Task to complete ▸ Each line from the start of the records through the line containing "A tyrosine sits" is to be transcribed exactly, and no other line is to be included.

[Opening Data provided section]

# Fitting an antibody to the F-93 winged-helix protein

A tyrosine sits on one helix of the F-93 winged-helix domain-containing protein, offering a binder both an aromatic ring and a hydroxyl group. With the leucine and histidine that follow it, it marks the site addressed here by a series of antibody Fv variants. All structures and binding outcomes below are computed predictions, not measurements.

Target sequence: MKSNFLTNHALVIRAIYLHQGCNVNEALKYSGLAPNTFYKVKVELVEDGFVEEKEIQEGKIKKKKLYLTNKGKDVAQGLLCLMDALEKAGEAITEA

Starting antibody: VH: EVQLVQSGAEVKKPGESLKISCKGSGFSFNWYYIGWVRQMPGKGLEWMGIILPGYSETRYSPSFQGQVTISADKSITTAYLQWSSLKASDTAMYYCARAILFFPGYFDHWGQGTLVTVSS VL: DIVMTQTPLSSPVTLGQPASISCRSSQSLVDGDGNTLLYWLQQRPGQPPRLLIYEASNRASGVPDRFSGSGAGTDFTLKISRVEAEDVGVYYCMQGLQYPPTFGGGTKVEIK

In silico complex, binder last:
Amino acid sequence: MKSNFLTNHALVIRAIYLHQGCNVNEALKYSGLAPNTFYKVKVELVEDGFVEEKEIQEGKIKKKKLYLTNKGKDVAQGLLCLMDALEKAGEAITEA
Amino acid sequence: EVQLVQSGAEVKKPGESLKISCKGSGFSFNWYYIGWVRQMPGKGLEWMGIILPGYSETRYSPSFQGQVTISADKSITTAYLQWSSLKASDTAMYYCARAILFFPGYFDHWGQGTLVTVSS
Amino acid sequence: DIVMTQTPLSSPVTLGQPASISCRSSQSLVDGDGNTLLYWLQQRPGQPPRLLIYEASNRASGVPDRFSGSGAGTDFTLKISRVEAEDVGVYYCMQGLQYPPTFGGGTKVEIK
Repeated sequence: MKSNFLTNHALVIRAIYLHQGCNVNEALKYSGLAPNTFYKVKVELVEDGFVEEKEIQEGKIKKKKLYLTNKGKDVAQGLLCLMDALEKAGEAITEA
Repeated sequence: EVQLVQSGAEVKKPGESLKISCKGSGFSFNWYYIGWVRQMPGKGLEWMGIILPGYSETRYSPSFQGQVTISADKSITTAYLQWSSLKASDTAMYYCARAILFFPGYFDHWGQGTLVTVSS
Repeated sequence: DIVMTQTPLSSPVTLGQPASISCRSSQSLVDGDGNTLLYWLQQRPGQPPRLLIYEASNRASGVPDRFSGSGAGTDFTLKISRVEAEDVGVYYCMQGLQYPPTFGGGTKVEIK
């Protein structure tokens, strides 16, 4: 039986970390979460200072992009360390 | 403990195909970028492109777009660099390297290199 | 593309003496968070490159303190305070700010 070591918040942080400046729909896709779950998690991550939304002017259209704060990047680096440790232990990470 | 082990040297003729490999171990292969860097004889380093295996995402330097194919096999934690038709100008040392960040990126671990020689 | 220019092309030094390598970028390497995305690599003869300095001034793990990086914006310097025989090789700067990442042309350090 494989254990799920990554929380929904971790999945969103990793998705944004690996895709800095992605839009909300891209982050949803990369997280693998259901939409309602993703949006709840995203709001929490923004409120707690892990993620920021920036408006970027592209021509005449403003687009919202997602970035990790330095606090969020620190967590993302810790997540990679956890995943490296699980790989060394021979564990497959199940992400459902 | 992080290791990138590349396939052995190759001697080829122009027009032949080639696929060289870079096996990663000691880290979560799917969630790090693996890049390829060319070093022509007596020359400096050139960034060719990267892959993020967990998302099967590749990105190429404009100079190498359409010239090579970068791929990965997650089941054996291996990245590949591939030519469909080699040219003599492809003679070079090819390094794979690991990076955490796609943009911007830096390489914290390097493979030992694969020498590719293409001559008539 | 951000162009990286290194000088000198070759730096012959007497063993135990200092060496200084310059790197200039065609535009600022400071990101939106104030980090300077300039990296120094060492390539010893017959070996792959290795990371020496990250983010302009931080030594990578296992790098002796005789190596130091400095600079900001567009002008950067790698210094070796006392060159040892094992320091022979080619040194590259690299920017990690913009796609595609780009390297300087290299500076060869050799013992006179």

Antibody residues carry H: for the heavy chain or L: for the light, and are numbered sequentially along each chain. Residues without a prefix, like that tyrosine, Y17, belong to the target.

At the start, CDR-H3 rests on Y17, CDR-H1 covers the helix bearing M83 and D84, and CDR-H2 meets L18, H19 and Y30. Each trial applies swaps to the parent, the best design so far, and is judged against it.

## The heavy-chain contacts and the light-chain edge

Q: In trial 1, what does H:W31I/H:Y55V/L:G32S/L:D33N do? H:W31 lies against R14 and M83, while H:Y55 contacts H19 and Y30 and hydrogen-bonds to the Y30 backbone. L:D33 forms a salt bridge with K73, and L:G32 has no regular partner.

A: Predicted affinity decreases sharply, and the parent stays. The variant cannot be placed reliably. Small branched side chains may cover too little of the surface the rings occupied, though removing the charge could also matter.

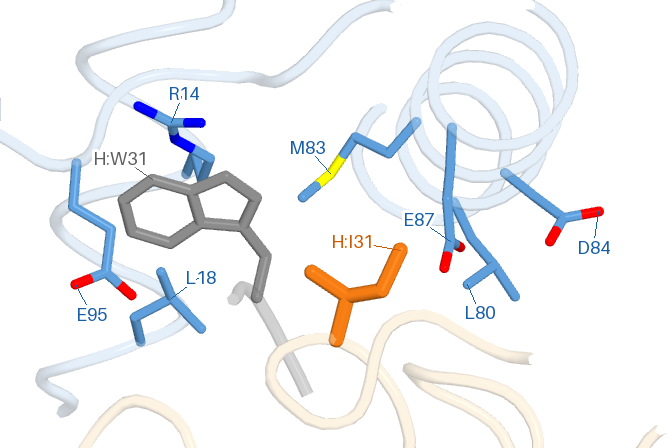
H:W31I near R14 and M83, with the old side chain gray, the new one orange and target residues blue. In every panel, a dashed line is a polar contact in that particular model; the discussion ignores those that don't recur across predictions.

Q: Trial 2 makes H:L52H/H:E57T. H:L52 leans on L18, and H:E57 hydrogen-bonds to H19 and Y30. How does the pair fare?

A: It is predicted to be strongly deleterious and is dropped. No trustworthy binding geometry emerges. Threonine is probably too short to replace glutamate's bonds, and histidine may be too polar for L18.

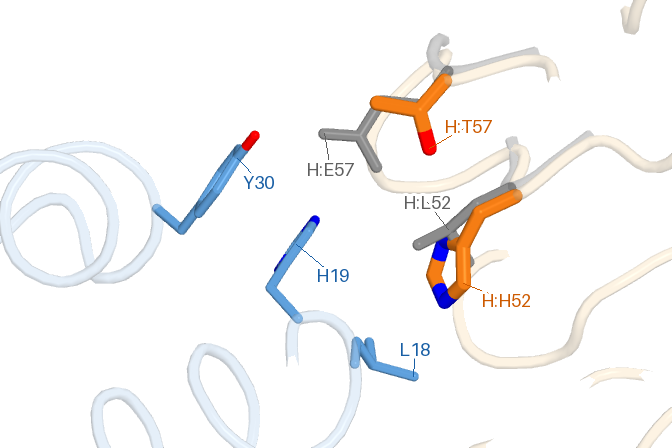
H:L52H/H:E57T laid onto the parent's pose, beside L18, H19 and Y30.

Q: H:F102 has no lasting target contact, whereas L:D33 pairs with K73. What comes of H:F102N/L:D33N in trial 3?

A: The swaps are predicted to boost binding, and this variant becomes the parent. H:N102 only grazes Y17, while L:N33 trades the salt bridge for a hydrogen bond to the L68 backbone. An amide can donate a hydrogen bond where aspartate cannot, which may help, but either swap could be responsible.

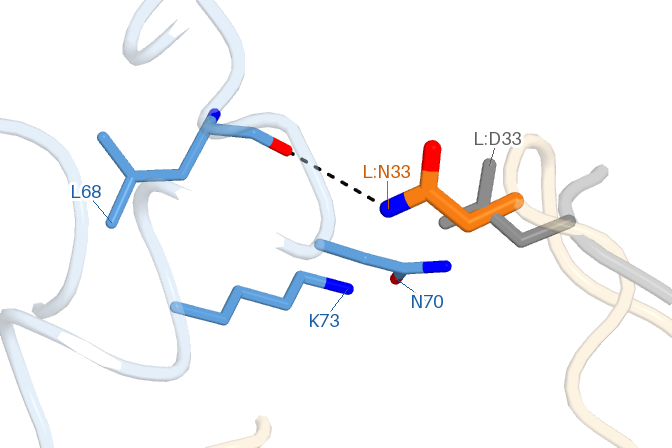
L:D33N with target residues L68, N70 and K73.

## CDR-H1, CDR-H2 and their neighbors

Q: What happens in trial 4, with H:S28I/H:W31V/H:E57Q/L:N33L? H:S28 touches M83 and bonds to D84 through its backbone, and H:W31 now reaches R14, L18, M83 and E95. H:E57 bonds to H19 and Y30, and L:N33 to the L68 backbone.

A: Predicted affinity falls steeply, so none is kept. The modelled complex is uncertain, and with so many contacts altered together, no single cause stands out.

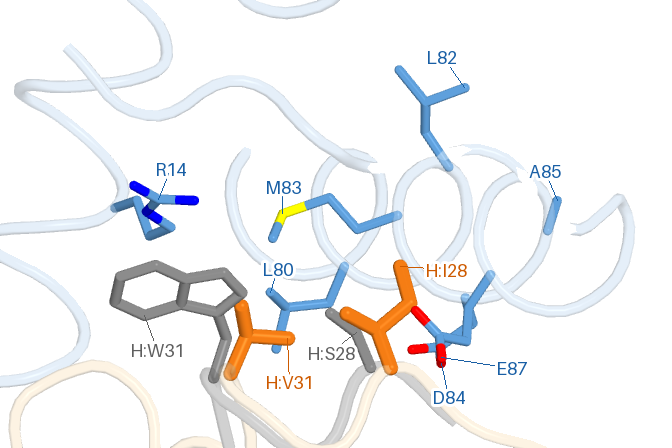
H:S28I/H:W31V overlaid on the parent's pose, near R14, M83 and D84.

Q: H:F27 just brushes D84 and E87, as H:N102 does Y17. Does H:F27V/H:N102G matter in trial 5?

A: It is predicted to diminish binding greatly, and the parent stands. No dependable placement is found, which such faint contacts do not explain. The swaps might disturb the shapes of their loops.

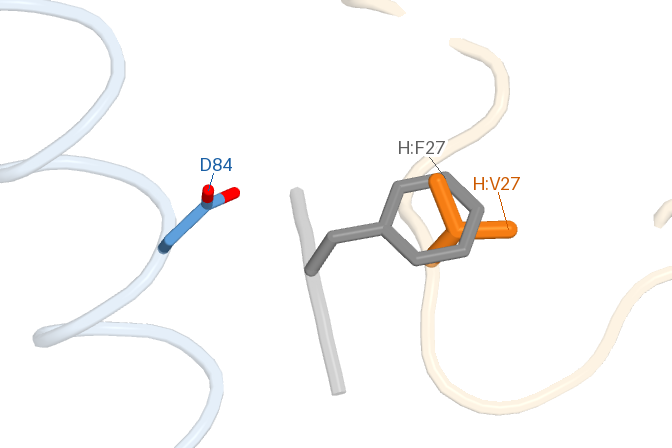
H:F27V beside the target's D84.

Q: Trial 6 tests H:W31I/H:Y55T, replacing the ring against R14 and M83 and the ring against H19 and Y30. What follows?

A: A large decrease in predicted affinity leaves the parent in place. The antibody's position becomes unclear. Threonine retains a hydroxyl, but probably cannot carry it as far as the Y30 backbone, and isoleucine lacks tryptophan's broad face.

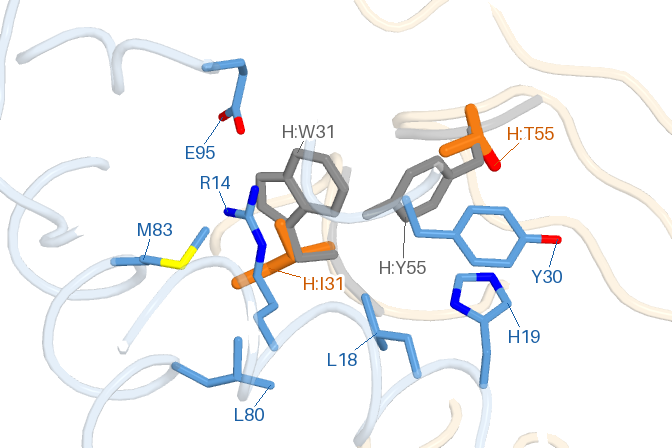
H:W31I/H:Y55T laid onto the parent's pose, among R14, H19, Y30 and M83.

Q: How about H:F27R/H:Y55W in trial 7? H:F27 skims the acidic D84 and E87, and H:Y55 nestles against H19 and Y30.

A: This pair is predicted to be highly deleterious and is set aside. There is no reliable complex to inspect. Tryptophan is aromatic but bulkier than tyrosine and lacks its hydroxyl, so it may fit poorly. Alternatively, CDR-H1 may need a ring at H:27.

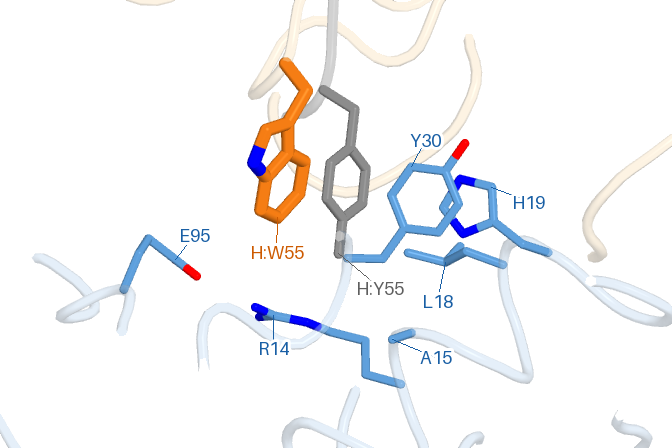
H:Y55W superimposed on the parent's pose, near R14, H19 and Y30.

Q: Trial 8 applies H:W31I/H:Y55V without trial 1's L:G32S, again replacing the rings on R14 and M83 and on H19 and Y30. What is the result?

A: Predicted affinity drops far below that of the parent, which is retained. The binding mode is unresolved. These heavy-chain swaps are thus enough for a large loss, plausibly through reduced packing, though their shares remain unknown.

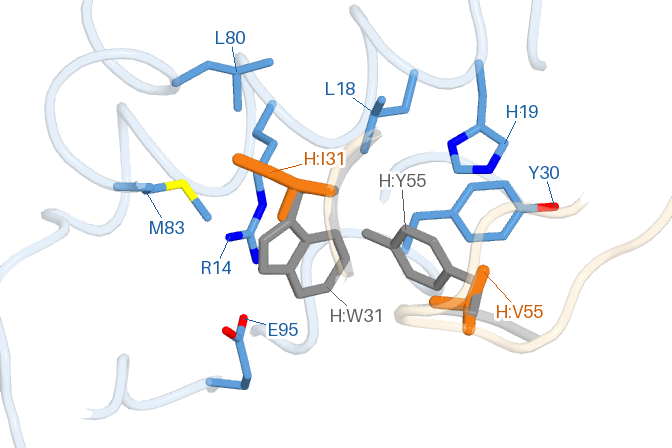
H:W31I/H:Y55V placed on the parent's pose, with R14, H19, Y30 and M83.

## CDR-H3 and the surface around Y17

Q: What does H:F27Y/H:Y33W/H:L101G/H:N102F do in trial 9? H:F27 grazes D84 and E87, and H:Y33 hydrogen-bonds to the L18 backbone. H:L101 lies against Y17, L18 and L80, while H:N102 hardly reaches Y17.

[Closing Data provided section]

Worked solution ▸
# Fitting an antibody to the F-93 winged-helix protein

A tyrosine sits on one helix of the F-93 winged-helix domain-containing protein, offering a binder both an aromatic ring and a hydroxyl group. With the leucine and histidine that follow it, it marks the site addressed here by a series of antibody Fv variants. All structures and binding outcomes below are computed predictions, not measurements.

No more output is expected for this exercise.